The first poem of 2013, in nonce form. A poetry professor often said that rather than sit down to write a sonnet about your latest love, for example—unless it’s for a class assignment—content determines form. That’s always been my experience. This poem was shaping up to have six words per line, so I let that impulse become my verse principle as I focused on simple images and alliteration. The writing process began with a desire to describe a bookmark and became a poem about friendship, specifically a poetry friendship.

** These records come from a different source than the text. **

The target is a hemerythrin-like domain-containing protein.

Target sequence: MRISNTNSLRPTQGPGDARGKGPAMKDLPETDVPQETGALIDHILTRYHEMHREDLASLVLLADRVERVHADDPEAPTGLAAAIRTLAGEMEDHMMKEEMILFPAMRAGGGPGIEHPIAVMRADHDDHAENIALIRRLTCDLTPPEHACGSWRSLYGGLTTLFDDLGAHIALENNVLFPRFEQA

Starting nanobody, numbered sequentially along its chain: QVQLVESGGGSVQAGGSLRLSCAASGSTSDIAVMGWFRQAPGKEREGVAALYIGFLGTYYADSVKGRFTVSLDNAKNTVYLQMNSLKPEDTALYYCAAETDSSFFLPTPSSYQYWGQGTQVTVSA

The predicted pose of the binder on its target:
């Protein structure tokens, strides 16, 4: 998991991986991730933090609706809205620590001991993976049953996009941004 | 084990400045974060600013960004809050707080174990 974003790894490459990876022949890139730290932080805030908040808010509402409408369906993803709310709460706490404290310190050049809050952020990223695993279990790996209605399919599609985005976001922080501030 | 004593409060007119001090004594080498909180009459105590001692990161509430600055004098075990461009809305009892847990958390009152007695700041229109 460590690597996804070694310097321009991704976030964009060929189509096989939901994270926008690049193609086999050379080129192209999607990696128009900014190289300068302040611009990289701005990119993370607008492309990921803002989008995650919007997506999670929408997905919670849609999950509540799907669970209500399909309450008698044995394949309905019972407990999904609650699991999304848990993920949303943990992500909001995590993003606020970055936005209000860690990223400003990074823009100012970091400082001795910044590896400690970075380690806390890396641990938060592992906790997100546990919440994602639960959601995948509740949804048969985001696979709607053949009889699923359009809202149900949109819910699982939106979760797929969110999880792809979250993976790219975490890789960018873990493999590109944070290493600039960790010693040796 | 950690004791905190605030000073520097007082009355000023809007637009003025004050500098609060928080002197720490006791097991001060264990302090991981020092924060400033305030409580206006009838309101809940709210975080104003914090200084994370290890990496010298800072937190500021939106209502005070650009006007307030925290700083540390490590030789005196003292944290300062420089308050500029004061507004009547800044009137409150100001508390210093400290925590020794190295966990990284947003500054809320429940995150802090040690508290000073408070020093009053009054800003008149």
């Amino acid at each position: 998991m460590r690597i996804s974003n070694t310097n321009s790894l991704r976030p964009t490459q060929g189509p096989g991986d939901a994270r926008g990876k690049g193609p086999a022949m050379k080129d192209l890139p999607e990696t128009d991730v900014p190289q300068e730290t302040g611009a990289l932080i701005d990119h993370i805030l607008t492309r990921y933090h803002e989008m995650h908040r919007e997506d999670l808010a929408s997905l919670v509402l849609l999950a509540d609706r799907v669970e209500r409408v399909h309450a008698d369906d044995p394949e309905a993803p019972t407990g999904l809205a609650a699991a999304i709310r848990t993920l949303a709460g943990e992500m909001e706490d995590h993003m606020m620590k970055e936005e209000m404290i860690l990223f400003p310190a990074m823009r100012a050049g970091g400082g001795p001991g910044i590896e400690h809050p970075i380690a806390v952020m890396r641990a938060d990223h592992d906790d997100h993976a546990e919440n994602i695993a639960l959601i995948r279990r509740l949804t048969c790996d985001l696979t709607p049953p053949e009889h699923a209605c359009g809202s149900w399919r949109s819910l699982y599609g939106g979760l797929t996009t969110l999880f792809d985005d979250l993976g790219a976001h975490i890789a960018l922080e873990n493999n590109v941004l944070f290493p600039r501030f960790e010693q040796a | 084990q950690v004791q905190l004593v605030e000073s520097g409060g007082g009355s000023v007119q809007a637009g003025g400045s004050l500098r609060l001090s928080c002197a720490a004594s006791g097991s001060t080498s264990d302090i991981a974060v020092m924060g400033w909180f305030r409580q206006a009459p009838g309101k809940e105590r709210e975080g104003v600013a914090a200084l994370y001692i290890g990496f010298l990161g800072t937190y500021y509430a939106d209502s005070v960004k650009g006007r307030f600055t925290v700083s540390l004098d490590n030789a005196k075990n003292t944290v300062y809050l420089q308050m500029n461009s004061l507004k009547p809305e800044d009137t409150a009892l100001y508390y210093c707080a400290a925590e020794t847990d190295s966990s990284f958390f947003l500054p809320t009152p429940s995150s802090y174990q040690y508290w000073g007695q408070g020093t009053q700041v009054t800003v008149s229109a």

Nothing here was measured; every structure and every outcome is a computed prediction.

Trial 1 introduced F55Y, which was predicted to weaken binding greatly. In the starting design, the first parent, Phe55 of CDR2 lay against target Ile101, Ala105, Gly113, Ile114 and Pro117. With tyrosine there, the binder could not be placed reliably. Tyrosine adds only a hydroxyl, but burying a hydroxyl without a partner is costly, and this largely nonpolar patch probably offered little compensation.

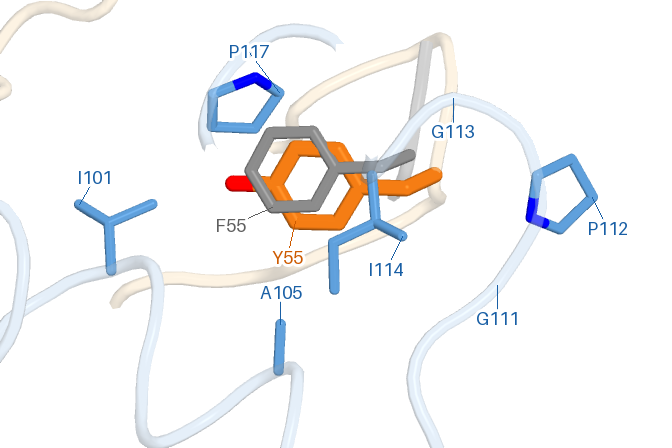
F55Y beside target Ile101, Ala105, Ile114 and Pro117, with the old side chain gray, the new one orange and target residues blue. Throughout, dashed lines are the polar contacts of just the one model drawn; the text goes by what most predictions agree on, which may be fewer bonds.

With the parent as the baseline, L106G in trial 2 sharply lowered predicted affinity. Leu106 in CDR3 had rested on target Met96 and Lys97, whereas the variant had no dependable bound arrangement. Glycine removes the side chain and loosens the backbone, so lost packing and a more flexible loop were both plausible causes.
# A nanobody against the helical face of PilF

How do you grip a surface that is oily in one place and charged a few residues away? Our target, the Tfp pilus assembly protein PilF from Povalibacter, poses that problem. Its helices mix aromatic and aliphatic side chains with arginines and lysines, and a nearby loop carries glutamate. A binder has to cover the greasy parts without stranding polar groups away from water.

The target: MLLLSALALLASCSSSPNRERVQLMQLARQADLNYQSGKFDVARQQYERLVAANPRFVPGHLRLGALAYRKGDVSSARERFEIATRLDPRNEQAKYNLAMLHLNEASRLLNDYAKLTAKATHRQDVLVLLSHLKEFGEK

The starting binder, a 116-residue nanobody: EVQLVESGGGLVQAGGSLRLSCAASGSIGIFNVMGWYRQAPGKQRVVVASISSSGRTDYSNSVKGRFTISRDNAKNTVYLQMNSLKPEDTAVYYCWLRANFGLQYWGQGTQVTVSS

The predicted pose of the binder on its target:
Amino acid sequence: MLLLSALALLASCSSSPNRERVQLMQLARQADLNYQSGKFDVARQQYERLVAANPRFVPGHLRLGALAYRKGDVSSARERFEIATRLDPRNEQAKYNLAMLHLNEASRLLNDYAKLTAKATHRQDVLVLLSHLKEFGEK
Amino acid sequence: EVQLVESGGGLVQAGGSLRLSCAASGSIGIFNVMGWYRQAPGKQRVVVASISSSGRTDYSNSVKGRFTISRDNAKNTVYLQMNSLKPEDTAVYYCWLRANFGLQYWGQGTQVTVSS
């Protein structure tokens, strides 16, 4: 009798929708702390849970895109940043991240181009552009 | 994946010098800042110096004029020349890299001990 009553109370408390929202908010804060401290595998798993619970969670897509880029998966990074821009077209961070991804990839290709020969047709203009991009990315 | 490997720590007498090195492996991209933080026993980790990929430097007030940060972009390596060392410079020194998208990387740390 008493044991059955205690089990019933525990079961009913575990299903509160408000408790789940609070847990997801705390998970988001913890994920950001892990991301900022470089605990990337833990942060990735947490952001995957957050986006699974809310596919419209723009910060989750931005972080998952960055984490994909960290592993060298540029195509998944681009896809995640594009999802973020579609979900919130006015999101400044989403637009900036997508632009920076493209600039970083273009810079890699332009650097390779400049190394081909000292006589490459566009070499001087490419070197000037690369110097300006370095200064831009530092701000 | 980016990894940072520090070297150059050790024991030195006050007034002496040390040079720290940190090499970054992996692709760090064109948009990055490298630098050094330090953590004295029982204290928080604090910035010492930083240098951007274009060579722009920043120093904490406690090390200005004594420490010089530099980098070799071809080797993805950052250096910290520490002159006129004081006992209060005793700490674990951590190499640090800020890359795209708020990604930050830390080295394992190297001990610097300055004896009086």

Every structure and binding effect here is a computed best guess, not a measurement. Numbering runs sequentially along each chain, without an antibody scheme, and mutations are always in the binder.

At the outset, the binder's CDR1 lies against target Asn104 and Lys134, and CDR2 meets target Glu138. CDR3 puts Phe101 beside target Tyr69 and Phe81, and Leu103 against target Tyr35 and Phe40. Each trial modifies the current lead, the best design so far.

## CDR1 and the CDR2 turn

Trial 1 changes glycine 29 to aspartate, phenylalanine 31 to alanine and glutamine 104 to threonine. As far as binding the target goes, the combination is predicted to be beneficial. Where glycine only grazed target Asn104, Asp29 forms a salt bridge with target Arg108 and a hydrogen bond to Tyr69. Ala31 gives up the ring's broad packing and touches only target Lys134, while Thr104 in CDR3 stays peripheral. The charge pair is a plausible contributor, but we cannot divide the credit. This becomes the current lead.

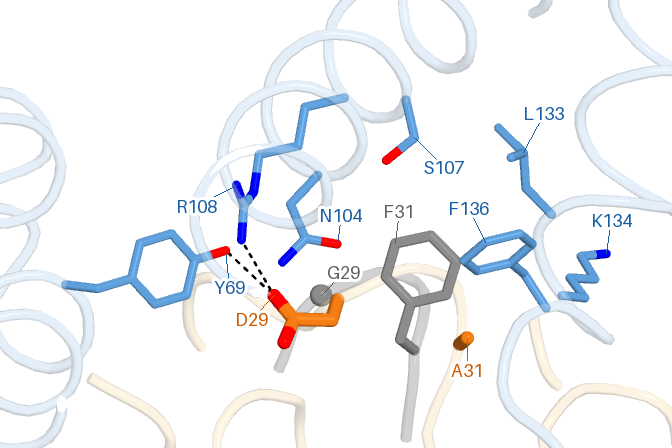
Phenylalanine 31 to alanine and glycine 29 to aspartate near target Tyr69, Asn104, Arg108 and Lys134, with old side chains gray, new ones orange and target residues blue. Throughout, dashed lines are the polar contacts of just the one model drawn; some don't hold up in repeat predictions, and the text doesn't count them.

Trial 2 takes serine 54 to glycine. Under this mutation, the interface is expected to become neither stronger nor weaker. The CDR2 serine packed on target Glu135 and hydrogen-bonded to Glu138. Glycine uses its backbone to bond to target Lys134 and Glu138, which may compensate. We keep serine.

There’s always this tinge of fear when one is, as my poetry buddy Colorado Susan says, “between poems,” that the next poem won’t arrive, so it’s also a relief to get the juices flowing after a much-needed break to rest and refresh. Having a poem always in hopper is the only way to be at peace, I think.
To a Friend
I kept the thick white ribbon
and use it for a bookmark,
because the volume, a gift slim
as a girl offered to Spring,
came wrapped. An Amazon delivered it.
I should like to be one:
confident, utterly convinced of my aim.
My favorite is the asparagus poem,
choosing between lopping it off firm
and letting it fallow until ferny.
Funny, we’ve only ever met once
twice, yet our words, like birds,
millions of them, travel many miles.
I only sent candy for Christmas,
but my heart—feel it here?—
was in just the right place.
Sometimes, although I am quite overgrown,
I pretend that she is sitting
in the armchair beside my desk,
sipping coffee as we chat face-to-face.
Felicia Sanzari Chernesky
1/7/2013, first draft
Wikimedia Commons: Asperges Asparagus officinalis.jpg
I’ll set this poem aside now, for a bit, and reread it with new eyes, to tweak or revise. I’m sharing it because Susan, after I emailed my poem to her, sent me the link to poems she’s just published in Mezzo Cammin and the draft of a review of the volume she sent me as a gift that will appear in the next Raintown Review, which discusses the playful “Asparagus,” coincidentally also her favorite poem in Maryann Corbett’s Breath Control.